ClipTBP: Clip-Pair based Temporal Boundary Prediction with Boundary-Aware Learning for Moment Retrieval
For video moment retrieval, this work addresses the limitation of ignoring inter-segment relationships, offering an incremental improvement over existing models.
ClipTBP introduces a clip-pair temporal boundary prediction framework with boundary-aware learning that improves moment retrieval by explicitly modeling relationships between multiple answer segments. It achieves consistent performance gains across various existing models and shows robust boundary prediction in ambiguous query scenarios.

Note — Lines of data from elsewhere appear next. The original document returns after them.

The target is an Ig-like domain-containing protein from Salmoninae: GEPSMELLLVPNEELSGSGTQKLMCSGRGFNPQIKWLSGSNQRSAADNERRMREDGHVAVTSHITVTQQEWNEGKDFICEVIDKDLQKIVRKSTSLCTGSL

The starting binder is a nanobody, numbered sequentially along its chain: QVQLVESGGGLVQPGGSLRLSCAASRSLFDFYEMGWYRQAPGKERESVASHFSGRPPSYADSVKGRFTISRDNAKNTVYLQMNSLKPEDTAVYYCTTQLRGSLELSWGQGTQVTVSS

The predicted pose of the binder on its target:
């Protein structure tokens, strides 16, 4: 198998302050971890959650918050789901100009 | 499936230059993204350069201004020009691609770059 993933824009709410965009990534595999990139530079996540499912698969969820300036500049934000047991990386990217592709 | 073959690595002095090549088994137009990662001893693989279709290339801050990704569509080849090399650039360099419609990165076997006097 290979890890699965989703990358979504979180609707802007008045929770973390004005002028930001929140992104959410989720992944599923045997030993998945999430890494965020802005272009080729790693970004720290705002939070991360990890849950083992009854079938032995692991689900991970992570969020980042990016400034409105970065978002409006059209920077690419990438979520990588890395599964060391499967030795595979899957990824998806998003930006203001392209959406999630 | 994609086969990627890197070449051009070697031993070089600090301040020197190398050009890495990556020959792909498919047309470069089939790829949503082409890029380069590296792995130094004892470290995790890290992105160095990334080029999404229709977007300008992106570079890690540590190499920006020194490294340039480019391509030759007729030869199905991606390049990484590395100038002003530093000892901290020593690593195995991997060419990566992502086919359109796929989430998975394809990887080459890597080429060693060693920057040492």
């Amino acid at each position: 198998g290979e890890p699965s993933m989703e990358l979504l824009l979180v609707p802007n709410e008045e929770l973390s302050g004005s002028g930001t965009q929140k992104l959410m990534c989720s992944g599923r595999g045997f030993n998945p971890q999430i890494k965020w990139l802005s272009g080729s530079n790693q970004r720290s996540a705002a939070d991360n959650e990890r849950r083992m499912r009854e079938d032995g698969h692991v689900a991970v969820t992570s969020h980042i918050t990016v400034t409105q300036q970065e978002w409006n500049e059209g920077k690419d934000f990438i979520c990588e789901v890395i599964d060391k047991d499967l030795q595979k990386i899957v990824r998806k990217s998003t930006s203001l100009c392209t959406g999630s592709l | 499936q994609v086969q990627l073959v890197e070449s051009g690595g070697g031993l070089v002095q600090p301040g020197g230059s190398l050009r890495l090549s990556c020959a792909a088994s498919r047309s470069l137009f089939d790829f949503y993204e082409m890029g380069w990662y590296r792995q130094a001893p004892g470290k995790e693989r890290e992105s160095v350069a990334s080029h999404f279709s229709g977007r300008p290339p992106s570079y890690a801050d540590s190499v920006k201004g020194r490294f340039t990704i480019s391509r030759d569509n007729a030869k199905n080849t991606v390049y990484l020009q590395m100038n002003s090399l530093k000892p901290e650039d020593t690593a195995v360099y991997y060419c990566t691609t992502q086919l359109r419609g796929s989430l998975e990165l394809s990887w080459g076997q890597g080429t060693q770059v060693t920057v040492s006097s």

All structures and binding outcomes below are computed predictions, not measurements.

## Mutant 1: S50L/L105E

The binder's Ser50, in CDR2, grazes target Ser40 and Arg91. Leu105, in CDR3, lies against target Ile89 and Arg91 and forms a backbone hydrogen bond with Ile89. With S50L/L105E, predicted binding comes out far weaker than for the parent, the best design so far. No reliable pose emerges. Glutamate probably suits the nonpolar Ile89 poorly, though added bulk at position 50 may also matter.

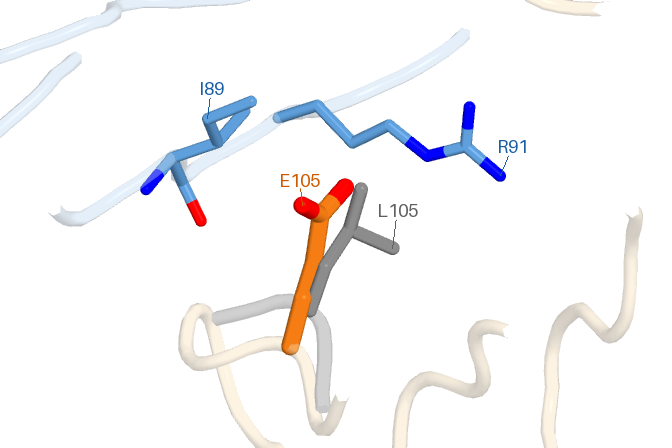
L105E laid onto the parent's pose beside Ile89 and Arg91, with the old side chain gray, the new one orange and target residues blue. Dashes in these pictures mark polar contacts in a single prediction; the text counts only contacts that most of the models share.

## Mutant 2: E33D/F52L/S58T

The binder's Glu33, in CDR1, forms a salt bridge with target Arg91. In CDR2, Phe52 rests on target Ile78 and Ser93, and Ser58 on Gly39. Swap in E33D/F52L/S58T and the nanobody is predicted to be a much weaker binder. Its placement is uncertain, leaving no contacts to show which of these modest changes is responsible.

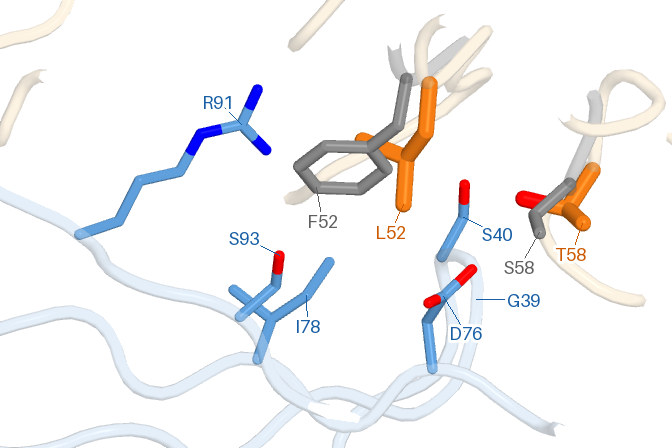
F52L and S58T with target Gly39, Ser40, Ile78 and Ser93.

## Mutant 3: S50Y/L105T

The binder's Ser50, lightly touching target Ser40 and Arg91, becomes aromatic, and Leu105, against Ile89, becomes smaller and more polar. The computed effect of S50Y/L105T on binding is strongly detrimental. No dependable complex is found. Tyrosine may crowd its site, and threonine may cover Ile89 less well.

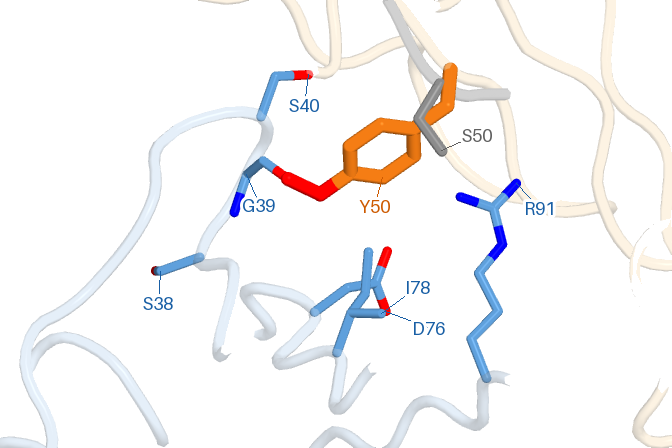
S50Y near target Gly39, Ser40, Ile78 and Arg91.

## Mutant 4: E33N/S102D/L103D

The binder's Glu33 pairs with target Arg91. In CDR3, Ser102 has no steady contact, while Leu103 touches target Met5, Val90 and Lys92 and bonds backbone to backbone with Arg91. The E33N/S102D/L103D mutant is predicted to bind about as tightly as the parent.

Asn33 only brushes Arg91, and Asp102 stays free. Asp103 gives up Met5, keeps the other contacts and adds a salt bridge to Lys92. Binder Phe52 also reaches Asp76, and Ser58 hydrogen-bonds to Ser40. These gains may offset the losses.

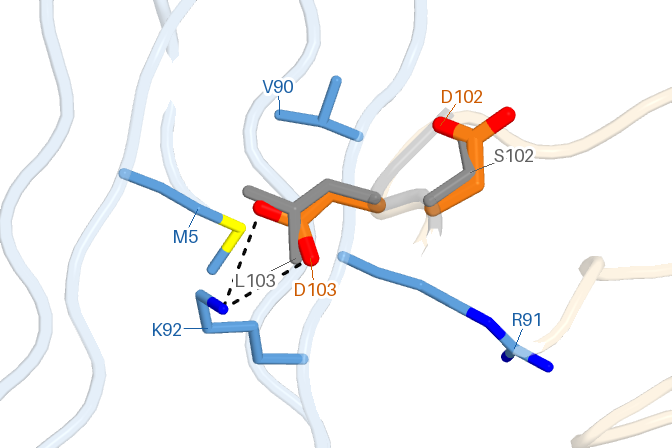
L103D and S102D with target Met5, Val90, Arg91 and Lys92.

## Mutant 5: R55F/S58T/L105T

Video moment retrieval is the task of retrieving specific segments of a video corresponding to a given text query. Recent studies have been conducted to improve multimodal alignment performance through visual-linguistic similarity learning at the snippet-level and transformer-based temporal boundary regression. However, existing models do not calculate similarity by considering the relationships between multiple answer segments that match the query. Therefore, existing models are easily influenced by visually similar segments in the surrounding context. Existing models calculate similarity at the snippet-level and ignore the relationships between multiple answer segments corresponding to a single query. Therefore, they struggle to exclude segments irrelevant to the query. To address this issues, we propose ClipTBP, a clip-pair temporal boundary prediction framework based on boundary-aware learning. ClipTBP introduces a clip-level alignment loss for explicitly learning the semantic relationship between answer segments. ClipTBP also predicts accurate temporal boundaries by applying both main boundary loss and auxiliary boundary loss. ClipTBP consistently improves performance when applied to various existing models and demonstrates more robust boundary prediction performance even in ambiguous query scenarios.